Tue, 12/14/2010 - 06:22 | 804076 Dr. Acula
Dr. Acula's picture

"So what do you mean exactly?"

EROEI cannot be defined without defining what a "return" or "investment" is; these terms are provided meaning only in the framework of economics. Without economics you have merely EOE - energy over energy, i.e. unity - a rather useless metric.

EROEI is an element of the human sciences. It is foolhardy for those who have failed to learn the science of economics to speak of EROEI as if they know what they are talking about.

Plus, energy is not the only conserved quantity in physics. Where non-nuclear physics prevails, why not also worry about the number of atoms returned (AROAI) for each kind of chemical element? Like energy, some kinds of atoms are also very precious and rare. If it is EROEI that is worried about in a free market and not AROAI, then you can be sure monetary considerations are the primary motive.

Wed, 12/15/2010 - 07:45 | 807499 AnAnonymous
AnAnonymous's picture

A rather worthless metric?

Dimensioning, scaling is based on the principle.

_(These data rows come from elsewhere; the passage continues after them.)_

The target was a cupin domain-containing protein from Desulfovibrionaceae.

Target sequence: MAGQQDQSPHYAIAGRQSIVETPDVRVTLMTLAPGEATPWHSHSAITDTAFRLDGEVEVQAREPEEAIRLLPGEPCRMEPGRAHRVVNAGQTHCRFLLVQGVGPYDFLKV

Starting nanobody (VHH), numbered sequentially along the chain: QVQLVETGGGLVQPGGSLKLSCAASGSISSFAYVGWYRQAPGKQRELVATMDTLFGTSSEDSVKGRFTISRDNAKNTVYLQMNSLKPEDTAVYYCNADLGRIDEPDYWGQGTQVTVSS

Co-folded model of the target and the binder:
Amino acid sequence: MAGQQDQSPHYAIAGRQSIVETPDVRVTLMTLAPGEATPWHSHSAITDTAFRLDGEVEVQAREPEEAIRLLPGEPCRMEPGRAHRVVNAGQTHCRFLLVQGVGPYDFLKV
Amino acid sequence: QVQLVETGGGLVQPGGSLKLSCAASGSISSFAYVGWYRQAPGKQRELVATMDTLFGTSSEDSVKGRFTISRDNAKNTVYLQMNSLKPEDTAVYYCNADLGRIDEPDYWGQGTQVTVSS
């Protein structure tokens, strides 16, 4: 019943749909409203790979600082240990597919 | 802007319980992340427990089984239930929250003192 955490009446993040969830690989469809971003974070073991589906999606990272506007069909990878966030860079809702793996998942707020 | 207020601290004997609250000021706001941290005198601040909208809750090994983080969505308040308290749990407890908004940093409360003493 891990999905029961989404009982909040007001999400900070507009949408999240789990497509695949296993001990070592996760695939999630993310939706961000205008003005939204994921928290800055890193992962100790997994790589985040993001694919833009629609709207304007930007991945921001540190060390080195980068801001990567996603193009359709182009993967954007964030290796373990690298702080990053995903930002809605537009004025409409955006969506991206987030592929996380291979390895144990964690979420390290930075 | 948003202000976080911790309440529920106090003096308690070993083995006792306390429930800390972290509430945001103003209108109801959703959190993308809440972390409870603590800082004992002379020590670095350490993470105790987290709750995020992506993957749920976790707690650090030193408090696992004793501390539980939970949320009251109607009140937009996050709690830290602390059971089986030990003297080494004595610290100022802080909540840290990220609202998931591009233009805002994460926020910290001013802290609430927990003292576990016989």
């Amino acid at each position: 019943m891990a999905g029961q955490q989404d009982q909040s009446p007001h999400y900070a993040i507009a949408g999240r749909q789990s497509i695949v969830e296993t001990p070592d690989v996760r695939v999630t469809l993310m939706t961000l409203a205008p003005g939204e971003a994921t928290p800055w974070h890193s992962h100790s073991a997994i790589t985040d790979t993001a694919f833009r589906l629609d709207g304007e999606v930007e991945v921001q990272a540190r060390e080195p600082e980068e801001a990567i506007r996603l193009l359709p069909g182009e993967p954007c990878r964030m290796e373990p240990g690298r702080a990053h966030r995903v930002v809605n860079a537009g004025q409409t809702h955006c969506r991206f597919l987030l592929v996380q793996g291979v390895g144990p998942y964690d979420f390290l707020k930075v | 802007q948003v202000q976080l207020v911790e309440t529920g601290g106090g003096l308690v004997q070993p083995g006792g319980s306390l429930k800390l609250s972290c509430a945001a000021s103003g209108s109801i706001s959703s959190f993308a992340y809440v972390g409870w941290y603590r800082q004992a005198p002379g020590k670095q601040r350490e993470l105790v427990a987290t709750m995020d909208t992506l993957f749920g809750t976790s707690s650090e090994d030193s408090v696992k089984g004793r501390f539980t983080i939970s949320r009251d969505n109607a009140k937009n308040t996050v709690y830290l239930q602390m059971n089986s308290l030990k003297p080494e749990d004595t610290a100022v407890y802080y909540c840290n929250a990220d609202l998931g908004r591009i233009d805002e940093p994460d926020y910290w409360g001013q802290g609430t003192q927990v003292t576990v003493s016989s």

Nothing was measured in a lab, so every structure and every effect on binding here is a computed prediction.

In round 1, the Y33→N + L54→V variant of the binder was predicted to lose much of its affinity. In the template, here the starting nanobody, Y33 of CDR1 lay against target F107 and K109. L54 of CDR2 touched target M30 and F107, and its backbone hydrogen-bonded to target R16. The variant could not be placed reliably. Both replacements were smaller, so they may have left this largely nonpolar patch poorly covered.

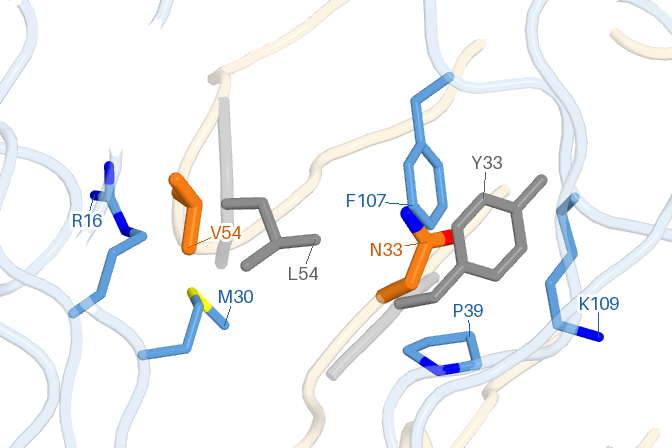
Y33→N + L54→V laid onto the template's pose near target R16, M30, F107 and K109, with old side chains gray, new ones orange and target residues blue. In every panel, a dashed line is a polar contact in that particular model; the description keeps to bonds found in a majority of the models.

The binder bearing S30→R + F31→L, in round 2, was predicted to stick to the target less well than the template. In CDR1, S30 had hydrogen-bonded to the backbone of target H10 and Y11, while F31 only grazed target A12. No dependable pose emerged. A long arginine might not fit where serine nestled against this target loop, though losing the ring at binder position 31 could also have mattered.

Given the benefits this principle delivers, maybe indeed, it is once again a matter of defining worthless.

 

This useless metric yields a direct means of comparing two systems one with another as it is easily leads to measuring efficiency.

Claiming that efficiency does not matter in physics or mathematics, that is big.

So if this useless metric allows a mathematician to reduce  time required to performed the number of computations needed to solve a problem from beyond his life time to a couple of months, that is an economics concern and can not be a mathematical concern?